Quand faut-il intervenir dans le cas d’un enfant en danger ?

Tout adulte étant en contact direct ou indirect avec un enfant a des droits et des devoirs envers celui-ci. Ainsi, qu’il s’agisse de voisins, d’amis, de nounous ou d’enseignants, tous se doivent d’agir lorsqu’un enfant est en danger. Des démarches sont à accomplir.

 

Quand s’alarmer ?

Il se peut qu’un voisin entende souvent des cris et des pleurs. Il se peut également qu’une baby-sitter ou un enseignant remarque souvent des bleus sur un petit. Souvent, les proches de l’enfant sont dans le déni : soit il serait tombé, soit il aurait souvent des allergies… Dans tous les cas, s’il existe un doute, il est important d’agir.
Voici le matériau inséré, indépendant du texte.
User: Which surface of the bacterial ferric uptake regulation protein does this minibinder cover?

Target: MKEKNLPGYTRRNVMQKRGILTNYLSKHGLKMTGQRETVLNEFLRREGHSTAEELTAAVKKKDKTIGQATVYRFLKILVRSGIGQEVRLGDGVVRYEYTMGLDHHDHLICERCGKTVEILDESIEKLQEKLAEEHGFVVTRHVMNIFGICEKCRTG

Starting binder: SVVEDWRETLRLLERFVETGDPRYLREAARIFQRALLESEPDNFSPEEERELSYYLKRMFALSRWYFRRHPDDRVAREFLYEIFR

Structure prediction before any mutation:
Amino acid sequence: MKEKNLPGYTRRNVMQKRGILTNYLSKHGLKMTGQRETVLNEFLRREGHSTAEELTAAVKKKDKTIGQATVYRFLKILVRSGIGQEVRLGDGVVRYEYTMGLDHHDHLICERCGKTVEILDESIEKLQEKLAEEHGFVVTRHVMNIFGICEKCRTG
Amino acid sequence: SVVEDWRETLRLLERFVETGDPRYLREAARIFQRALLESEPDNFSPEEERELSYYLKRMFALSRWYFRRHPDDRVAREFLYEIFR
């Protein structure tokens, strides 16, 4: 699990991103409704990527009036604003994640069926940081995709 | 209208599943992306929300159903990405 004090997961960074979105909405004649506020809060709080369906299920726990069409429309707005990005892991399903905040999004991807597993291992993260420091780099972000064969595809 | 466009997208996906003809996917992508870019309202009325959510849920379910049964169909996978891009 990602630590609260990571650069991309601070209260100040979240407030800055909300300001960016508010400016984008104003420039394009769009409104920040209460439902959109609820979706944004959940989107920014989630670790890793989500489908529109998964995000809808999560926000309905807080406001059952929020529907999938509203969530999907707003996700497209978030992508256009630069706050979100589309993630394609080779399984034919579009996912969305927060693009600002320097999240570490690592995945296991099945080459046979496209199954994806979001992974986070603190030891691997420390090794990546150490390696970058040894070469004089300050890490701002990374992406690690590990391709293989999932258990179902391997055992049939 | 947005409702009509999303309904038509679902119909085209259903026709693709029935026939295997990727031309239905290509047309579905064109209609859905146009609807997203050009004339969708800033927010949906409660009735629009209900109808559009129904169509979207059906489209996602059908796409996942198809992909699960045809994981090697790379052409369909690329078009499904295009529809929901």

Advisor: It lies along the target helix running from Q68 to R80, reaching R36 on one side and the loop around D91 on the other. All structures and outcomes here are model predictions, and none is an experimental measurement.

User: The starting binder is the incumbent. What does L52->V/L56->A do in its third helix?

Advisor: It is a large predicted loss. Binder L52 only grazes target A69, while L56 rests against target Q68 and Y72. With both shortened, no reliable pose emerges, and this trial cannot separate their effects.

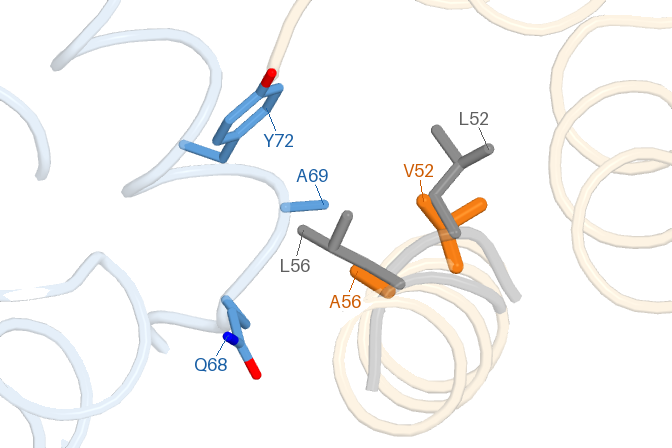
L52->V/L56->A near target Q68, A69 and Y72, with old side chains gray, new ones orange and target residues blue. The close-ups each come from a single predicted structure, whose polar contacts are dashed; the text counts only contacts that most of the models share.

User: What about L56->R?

Mais il arrive souvent qu’une personne ne sache pas lorsqu’il est important de s’alarmer. La crainte de dramatiser est souvent présente. Cependant, le doute n’est pas permis : lorsqu’un enfant est en danger ou risque de l’être, qu’importe la forme de la menace, il est impératif de lui venir en aide. En effet, un enfant vivant dans des conditions non appropriées peut voir sa santé physique et mentale se détériorer.

 

Les formes de dangers en question

Là, toute forme de danger est la maltraitance physique, c’est-à-dire les coups et blessures. La violence peut être de différents grades, ainsi une claque ou une fessée en guise de punition n’est pas considérée comme un danger. La violence psychologique, à savoir les menaces répétées, les insultes, humiliations verbales, chantages affectifs ou dévalorisation systématique, peuvent également être une forme de danger pour un enfant. Mais pour ce qui est des dangers psychologiques, les aspects sexuels et les négligences lourdes sont également des formes de maltraitance et donc, de dangers potentiels pour un enfant. Les formes d’agressions sexuelles peuvent aller des parents qui exhibent leur sexualité et du non-respect de l’intimité de l’enfant, jusqu’aux attouchements et aux viols. Pour ce qui est des négligences, le manque d’hygiène, de soins médicaux et la dénutrition sont les exemples les plus concrets.

 

Ne pas agir c’est être coupable

Lorsqu’un adulte pouvant porter assistance à un enfant en danger décide de fermer les yeux, il se rend coupable. C’est comme si c’était lui-même qui dévalorisait l’enfant ou qui le battait ou encore l’agressait sexuellement. D’ailleurs la loi elle-même est claire à ce sujet dans l’article 223-6 du Code pénal : une personne qui s’abstient volontairement d’aider un tiers en danger, sans risque pour lui, est passible de 5 ans d’emprisonnement et d’une amende de 75.000 euros. Cette aide peut venir de son action personnelle ou du fait d’alerter les secours. Il est important qu’un enfant courant un danger soit rapidement pris en charge. Appeler directement le 119 reste la meilleure des actions, d’autant plus qu’elle peut rester anonyme.